Guassian Derivatives with orientations

Question

I am reading the paper Selective Search for Object Recognition here. In Section 3.2, they give a similarity measure between two regions of an image based on the texture of the regions with what they refer to as "fast SIFT-like measurements". On page 4, bottom right side of the page, they write:

We take Gaussian derivatives in eight orientations using

$\sigma = 1$ for each colour channel. For each orientation for each colour channel we extract a histogram using a bin size of $10$.

I understand that a derivative of Gaussian filter is the filter of size $n \times n$ consisting of a discrete approximation of the derivative of a bivariate gaussian function of mean $0$ with some standard deviation.

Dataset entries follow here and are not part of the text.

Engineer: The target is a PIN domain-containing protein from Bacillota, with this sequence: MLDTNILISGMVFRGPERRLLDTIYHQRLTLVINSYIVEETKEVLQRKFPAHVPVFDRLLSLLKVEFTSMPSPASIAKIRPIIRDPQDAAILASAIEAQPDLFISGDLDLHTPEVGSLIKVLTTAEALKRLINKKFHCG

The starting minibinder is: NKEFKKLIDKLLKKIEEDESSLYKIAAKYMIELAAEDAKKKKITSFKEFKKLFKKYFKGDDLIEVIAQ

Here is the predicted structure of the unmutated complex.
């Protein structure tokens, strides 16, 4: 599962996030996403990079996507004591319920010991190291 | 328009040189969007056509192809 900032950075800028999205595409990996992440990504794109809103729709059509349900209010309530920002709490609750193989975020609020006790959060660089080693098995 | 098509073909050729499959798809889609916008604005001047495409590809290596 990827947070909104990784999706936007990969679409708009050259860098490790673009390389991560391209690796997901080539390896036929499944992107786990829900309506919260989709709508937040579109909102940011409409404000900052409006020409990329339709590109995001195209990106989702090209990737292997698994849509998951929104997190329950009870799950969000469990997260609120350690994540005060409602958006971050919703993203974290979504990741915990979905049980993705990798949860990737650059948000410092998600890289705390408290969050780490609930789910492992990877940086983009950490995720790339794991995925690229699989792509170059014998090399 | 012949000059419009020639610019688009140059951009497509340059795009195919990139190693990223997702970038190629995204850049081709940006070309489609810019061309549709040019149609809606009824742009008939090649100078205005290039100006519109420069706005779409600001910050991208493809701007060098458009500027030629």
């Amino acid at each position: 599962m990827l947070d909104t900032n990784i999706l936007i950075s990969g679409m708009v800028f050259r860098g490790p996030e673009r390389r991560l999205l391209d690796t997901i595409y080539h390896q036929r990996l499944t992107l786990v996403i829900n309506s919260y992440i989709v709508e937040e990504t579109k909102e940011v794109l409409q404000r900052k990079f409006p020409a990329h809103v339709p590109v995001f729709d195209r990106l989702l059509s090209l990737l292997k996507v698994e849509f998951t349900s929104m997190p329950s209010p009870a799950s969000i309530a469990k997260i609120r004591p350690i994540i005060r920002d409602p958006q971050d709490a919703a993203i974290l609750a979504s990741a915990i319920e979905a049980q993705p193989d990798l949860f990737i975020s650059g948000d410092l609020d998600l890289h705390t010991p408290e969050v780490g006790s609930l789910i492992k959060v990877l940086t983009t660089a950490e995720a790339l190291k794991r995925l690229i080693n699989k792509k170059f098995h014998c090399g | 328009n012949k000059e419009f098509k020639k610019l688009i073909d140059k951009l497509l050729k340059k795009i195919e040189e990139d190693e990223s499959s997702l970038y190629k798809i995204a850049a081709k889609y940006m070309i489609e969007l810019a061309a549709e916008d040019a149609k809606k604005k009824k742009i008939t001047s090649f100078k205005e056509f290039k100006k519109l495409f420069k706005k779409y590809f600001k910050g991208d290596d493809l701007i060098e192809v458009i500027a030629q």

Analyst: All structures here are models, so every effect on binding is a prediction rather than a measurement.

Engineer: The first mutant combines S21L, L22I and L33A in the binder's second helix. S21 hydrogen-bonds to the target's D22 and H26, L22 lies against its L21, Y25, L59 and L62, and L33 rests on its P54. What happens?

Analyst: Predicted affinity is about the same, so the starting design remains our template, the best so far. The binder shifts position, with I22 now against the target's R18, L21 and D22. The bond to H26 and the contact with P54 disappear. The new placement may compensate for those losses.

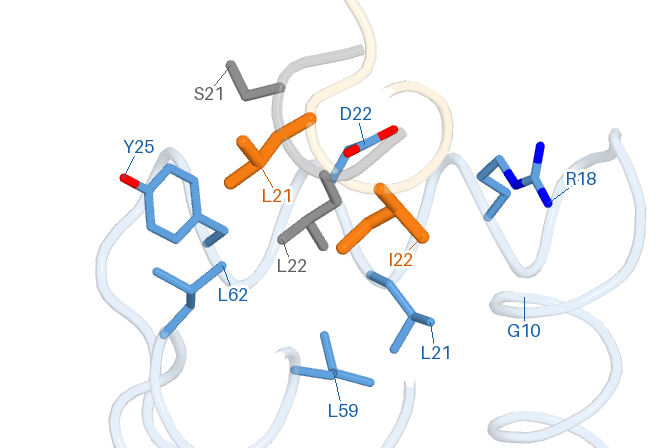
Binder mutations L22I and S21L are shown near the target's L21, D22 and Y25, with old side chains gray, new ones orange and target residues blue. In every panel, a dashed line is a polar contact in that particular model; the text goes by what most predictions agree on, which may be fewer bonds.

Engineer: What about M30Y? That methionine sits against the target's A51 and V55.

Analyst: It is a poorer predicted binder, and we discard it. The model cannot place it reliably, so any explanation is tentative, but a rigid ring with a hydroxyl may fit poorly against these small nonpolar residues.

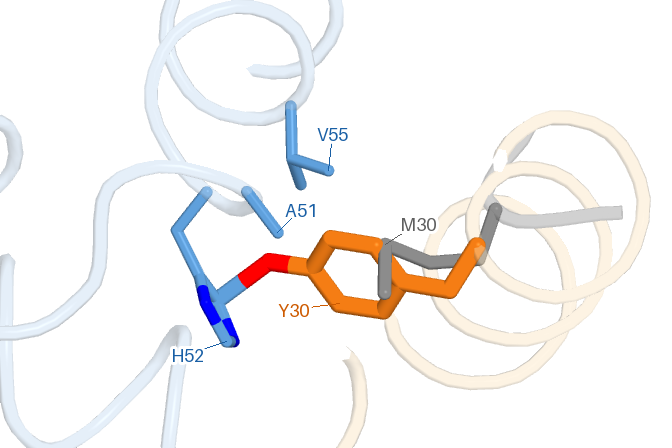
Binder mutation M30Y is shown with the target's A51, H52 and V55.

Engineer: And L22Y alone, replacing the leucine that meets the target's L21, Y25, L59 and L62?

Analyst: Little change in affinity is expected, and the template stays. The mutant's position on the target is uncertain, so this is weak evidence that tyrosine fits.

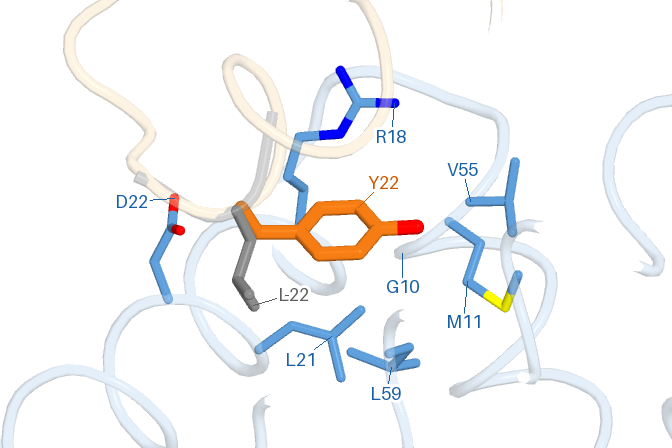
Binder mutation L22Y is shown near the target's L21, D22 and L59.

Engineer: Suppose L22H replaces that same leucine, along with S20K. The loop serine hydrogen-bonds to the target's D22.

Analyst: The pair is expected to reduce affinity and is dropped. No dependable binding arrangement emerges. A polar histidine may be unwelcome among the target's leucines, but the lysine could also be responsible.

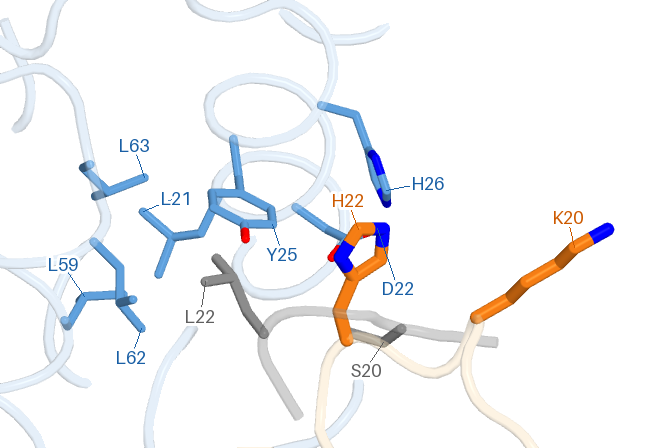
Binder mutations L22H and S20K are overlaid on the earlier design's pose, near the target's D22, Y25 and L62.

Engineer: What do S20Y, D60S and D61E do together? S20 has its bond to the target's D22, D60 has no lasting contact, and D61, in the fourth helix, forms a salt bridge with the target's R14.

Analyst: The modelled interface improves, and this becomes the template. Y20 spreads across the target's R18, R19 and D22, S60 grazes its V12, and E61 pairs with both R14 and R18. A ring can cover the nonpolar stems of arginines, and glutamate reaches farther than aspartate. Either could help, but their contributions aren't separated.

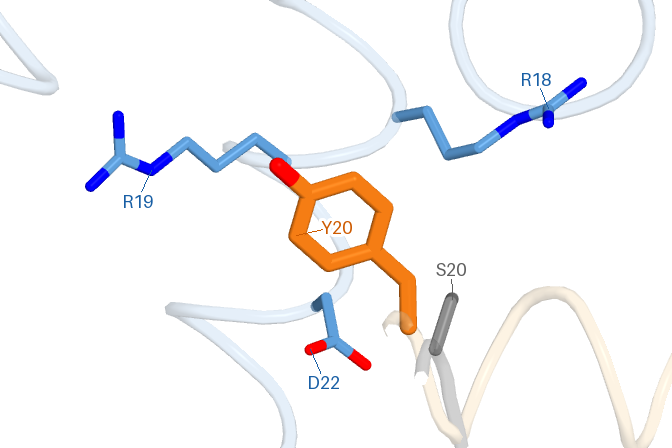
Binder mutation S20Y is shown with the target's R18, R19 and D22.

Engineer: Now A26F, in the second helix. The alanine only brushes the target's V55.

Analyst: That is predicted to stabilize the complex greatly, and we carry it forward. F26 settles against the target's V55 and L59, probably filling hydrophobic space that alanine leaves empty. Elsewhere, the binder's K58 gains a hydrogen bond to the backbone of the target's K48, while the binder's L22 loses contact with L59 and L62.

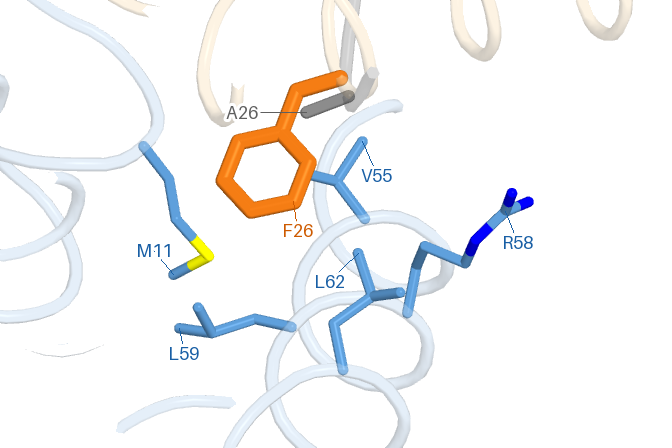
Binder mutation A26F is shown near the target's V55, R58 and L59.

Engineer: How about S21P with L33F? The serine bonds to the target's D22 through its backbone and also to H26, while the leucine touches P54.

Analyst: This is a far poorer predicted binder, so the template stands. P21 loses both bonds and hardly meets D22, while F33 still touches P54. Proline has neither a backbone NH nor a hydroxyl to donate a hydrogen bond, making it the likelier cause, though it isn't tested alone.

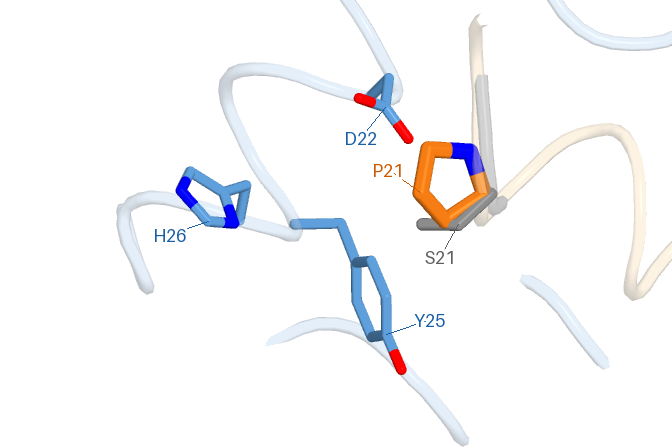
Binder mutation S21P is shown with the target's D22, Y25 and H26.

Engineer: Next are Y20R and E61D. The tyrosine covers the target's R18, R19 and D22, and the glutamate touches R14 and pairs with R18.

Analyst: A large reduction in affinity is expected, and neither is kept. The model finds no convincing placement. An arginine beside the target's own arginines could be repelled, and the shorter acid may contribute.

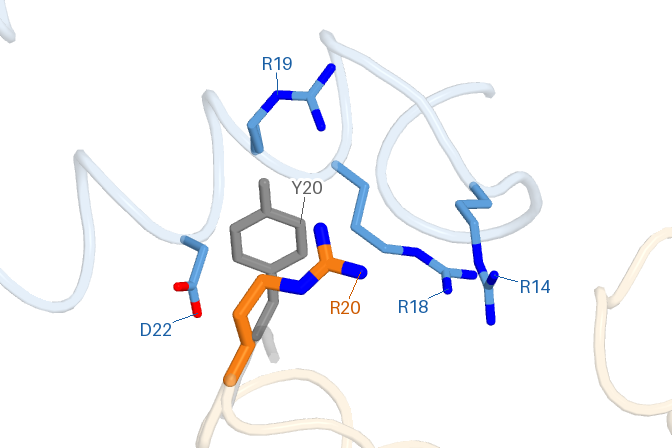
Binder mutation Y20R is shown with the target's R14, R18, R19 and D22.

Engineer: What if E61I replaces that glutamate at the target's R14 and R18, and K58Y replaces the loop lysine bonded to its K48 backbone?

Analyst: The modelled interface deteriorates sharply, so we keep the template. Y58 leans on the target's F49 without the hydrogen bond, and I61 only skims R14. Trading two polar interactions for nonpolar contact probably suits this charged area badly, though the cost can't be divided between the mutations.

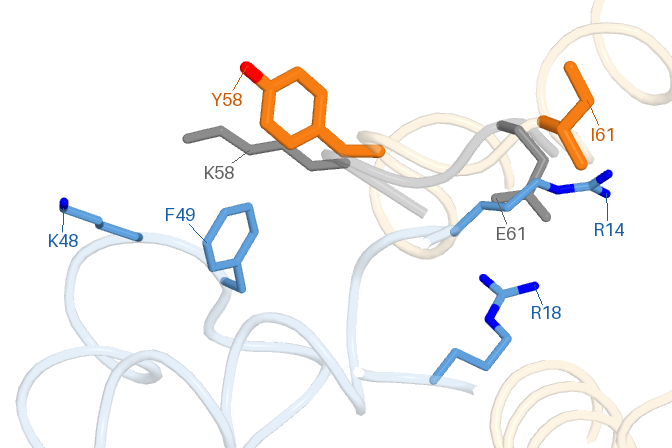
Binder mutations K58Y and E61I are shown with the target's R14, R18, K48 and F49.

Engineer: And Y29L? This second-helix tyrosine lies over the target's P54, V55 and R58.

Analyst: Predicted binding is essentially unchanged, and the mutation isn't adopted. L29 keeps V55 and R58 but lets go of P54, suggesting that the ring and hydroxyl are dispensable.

What do the authors mean by "with eight orientations"? Is this some kind of modification to the filter? Any insights appreciated.

Answer 1

Based on Schuyler Smith's presentation on the paper, I think they calculated signed Gaussian derivative "gradients" at 4 orientations 0°, 45°, 90°, 135°, and then got from that 8 unsigned gradients at orientations 0°, 45°, 90°, 135°, 180°, 225°, 270°, 315°.

If you have gradients $\frac{\partial}{\partial x}$ and $\frac{\partial}{\partial y}$ along coordinates $x$ and $y$ at orientations 0° and 90° (so that they are orthogonal, that is, perpendicular), you can calculate the gradient $\frac{\partial}{\partial x_\phi}$ with respect to a coordinate $x_\phi$ at any given orientation $\phi$ by:

$$\frac{\partial}{\partial x_\phi} = \cos(\phi)\frac{\partial}{\partial x} + \sin(\phi)\frac{\partial}{\partial y}.\tag{1}$$

The same way you can get the output of a Gaussian derivative filter at any orientation by taking a $\cos(\phi)$ and $\sin(\phi)$ weighted sum of the outputs of the $x$ and $y$ coordinate orientation Gaussian derivative filters.